Please say how many lines in the entries below hold the string "MVIKKWQIYTLNLNPVIGSEQSGTRPAIVVSSNSVNHLHQVTILPITSVKTVNPTIYPNEVYLPKEASHLSKDSIVLAHQIRTIDKRRLMTFVGTLTDEKLTAQITEAIAYQLGE", with no other words.

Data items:

________________

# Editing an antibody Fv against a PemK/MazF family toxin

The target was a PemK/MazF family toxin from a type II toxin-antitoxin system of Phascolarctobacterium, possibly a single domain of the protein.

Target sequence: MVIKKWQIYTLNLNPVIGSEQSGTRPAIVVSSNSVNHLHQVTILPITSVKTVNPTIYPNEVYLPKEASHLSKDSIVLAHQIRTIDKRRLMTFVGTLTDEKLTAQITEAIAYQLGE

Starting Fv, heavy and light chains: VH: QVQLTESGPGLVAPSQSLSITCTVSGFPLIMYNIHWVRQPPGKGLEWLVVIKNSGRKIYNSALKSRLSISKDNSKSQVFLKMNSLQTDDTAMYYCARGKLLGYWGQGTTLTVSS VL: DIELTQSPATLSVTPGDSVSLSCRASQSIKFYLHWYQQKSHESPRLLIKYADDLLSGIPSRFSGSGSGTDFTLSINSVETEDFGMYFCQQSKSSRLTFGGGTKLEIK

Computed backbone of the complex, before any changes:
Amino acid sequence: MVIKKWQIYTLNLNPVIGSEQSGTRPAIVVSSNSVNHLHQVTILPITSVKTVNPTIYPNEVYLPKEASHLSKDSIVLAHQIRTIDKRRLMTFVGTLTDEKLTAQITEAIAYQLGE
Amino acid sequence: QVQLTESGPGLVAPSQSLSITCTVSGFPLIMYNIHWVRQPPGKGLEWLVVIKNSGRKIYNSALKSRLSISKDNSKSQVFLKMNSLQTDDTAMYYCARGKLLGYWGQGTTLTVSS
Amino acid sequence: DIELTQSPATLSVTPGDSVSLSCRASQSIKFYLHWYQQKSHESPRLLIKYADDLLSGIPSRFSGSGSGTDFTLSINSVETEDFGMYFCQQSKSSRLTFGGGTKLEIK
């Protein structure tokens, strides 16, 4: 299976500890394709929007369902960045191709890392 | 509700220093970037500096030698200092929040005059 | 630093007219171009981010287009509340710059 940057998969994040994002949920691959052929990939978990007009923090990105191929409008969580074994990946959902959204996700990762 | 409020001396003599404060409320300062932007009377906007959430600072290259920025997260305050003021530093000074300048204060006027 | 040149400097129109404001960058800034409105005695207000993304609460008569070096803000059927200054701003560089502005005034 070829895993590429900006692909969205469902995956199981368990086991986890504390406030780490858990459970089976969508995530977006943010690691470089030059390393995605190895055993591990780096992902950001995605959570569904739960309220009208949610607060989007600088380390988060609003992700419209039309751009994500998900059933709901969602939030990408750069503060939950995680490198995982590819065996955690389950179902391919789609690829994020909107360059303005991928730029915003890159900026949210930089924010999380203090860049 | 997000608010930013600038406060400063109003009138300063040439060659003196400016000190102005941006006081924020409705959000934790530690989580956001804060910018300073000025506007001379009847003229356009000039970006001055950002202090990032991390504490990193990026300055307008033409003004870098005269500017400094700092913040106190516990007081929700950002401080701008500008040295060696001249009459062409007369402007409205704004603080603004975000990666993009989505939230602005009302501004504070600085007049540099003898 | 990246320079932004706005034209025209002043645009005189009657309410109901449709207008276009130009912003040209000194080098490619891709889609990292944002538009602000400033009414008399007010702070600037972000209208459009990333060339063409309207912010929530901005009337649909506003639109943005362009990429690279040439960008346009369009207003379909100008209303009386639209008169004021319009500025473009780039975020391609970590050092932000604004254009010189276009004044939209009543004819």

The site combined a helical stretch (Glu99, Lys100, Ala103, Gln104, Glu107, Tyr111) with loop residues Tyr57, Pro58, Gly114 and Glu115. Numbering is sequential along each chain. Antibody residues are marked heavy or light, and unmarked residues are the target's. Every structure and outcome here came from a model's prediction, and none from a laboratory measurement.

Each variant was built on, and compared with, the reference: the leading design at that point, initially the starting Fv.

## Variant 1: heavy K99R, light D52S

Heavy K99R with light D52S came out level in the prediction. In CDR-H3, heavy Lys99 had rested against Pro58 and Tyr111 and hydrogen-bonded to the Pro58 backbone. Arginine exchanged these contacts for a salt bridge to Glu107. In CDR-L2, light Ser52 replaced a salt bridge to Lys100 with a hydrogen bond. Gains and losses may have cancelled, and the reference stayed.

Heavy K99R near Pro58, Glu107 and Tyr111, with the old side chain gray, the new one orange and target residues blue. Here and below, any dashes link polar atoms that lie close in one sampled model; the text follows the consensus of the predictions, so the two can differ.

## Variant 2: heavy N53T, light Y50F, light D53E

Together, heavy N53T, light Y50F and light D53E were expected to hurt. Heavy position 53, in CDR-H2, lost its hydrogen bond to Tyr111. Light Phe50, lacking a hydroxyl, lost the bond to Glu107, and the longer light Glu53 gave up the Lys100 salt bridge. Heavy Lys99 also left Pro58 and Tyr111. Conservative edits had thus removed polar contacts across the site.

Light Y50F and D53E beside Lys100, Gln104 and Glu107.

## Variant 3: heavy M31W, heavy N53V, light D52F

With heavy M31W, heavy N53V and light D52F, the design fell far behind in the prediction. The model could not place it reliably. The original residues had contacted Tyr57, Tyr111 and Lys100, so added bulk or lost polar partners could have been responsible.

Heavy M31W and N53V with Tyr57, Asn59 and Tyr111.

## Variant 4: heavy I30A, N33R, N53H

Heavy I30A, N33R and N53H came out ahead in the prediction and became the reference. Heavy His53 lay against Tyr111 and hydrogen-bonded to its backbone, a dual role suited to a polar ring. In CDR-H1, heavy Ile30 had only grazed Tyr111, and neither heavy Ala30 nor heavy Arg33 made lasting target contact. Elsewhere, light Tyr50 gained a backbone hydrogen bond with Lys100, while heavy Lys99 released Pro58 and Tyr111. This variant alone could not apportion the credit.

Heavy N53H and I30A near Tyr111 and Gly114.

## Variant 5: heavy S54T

________________

◆ SOLUTION TO THE PROBLEM ◆
2